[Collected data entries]
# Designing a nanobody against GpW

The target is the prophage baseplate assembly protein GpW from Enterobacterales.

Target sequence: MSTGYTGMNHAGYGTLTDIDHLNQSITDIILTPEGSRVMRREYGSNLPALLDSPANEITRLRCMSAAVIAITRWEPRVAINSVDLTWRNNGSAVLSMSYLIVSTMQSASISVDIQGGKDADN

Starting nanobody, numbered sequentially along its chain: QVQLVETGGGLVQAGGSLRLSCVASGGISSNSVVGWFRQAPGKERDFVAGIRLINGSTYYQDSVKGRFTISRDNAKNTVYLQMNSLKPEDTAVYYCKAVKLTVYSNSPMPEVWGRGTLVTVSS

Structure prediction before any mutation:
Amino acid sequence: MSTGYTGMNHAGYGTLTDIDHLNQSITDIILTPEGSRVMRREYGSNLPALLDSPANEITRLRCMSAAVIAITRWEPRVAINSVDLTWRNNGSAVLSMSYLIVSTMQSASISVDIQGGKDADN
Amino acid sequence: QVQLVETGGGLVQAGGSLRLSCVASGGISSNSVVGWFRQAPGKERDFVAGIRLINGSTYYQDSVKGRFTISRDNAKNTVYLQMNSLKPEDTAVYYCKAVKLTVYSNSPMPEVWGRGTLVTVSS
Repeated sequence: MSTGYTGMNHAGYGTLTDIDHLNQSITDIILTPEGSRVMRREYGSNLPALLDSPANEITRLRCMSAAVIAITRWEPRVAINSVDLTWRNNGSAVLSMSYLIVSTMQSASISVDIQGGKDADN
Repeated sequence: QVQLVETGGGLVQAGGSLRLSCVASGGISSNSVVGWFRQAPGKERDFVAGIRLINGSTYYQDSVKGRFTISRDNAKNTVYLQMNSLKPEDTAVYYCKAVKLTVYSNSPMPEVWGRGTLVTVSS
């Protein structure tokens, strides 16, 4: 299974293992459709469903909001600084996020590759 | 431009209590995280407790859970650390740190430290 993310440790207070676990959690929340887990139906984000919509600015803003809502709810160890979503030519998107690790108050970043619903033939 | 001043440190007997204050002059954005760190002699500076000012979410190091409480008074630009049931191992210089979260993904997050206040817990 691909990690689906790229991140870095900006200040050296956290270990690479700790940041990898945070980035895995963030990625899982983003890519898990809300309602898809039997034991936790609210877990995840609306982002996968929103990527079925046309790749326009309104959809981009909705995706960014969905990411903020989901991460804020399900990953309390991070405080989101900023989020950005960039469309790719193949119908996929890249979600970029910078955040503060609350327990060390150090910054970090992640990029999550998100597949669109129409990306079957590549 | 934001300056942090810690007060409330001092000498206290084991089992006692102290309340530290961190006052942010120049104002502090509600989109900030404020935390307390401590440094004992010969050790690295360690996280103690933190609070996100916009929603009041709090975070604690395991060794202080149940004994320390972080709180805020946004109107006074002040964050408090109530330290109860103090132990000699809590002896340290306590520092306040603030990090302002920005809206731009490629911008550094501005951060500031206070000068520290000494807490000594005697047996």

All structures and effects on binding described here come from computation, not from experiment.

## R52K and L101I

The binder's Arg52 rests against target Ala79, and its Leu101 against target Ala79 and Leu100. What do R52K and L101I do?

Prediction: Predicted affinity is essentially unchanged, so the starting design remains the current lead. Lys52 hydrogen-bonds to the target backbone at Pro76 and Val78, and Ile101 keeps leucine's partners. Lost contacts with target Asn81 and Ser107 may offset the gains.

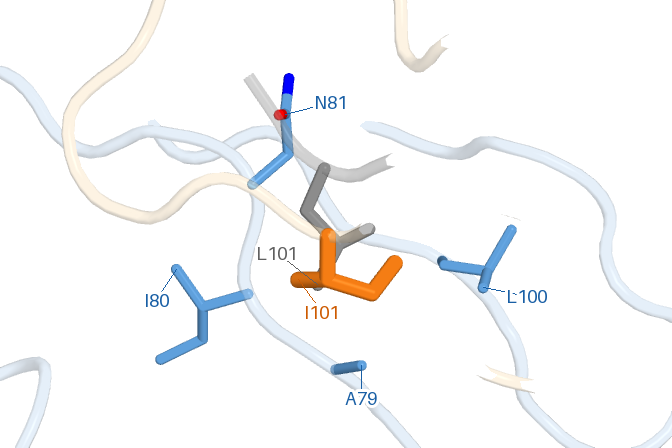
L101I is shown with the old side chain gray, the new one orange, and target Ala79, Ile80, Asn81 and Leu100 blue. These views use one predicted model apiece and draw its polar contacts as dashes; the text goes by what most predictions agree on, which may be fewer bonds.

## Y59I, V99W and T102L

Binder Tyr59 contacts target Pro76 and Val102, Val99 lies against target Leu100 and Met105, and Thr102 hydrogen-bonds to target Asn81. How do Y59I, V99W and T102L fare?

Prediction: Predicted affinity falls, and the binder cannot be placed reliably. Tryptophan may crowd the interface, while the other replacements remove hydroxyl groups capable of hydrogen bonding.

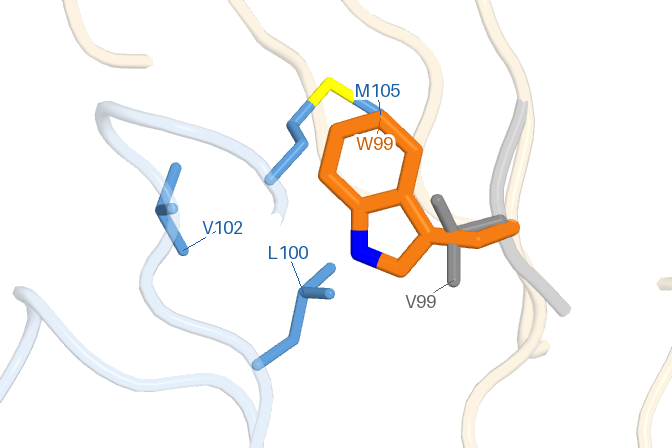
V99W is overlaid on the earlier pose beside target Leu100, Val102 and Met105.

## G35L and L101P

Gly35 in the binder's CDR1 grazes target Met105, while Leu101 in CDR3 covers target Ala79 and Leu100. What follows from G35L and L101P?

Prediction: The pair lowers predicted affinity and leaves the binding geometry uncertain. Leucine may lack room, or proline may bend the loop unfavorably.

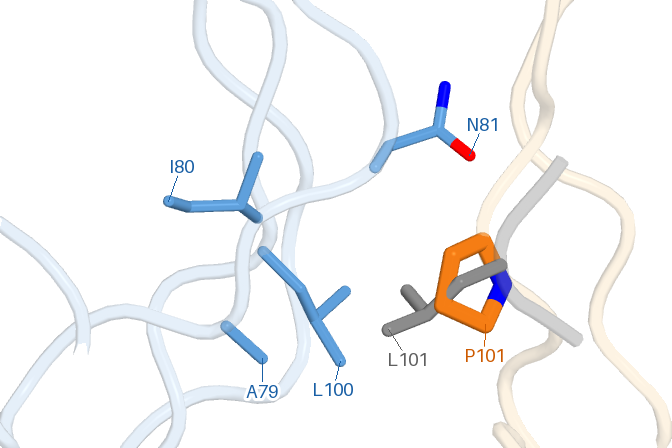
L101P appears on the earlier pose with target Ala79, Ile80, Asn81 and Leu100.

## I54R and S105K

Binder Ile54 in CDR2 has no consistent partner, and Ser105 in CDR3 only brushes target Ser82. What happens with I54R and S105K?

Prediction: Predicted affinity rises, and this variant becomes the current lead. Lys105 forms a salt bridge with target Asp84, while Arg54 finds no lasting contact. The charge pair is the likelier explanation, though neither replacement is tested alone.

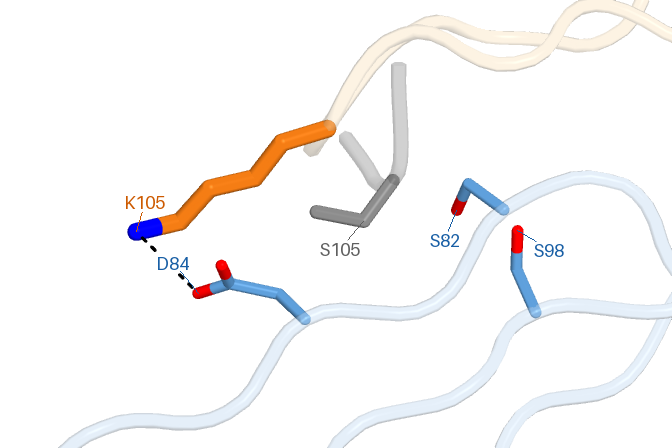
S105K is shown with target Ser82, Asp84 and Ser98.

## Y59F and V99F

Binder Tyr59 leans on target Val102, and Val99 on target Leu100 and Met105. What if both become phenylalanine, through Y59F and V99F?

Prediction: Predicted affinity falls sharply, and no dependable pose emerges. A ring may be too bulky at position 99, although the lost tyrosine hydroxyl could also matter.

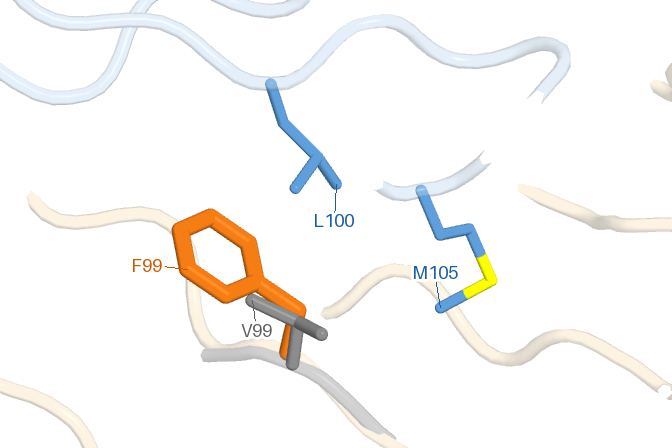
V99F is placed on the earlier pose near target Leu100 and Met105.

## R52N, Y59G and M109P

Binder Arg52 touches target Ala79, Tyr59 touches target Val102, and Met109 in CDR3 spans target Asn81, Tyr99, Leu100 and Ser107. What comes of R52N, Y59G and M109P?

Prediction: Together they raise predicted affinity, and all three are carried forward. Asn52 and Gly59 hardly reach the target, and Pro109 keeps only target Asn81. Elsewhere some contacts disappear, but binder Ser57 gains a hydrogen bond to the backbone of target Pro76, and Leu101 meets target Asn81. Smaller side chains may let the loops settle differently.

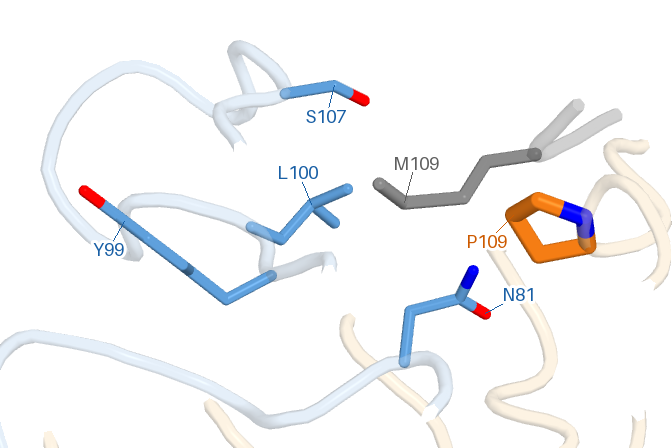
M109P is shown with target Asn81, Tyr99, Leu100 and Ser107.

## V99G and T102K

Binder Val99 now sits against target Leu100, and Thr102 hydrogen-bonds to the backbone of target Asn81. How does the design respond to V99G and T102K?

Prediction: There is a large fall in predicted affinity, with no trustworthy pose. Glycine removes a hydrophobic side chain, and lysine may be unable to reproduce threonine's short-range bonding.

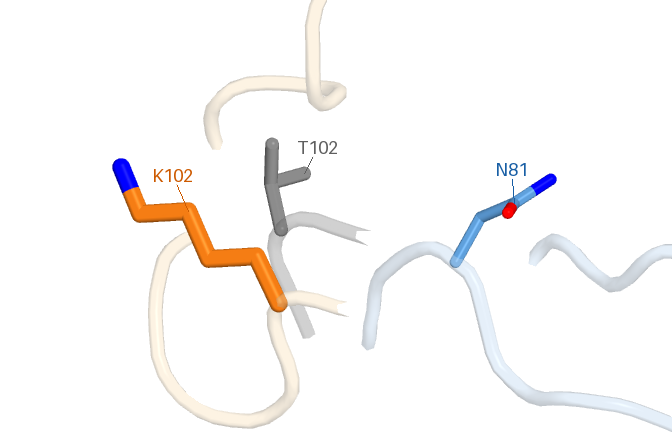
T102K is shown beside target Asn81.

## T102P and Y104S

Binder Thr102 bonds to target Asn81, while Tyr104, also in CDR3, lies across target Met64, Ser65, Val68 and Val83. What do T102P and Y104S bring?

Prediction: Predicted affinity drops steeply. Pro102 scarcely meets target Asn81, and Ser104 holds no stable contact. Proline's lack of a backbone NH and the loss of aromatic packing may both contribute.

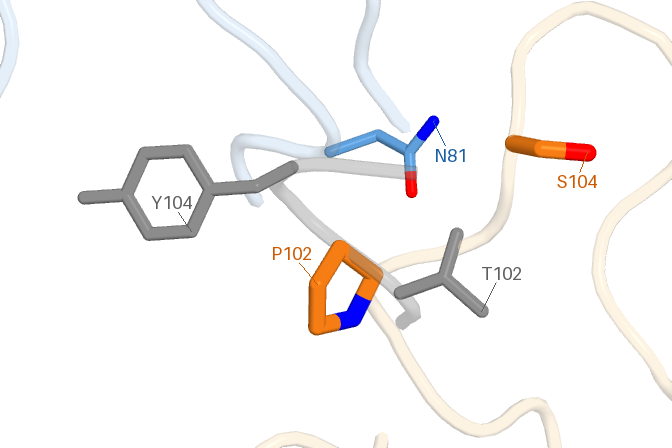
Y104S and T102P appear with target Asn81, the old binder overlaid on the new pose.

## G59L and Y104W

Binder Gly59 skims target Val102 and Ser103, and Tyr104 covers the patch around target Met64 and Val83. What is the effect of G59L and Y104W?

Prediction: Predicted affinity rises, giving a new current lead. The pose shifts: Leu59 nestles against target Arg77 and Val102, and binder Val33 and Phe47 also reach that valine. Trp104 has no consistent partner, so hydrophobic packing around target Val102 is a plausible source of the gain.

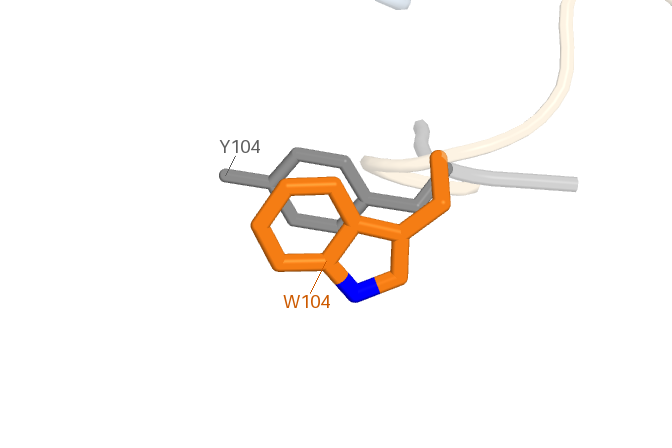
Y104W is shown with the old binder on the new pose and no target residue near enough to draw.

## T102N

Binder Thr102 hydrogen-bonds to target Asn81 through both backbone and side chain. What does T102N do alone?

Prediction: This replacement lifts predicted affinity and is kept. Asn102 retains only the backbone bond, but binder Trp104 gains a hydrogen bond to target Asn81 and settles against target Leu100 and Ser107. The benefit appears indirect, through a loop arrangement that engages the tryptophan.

Your goal
Above are some records; copy each line there that contains "reach".

Your response
Prediction: Together they raise predicted affinity, and all three are carried forward. Asn52 and Gly59 hardly reach the target, and Pro109 keeps only target Asn81. Elsewhere some contacts disappear, but binder Ser57 gains a hydrogen bond to the backbone of target Pro76, and Leu101 meets target Asn81. Smaller side chains may let the loops settle differently.
Prediction: Predicted affinity rises, giving a new current lead. The pose shifts: Leu59 nestles against target Arg77 and Val102, and binder Val33 and Phe47 also reach that valine. Trp104 has no consistent partner, so hydrophobic packing around target Val102 is a plausible source of the gain.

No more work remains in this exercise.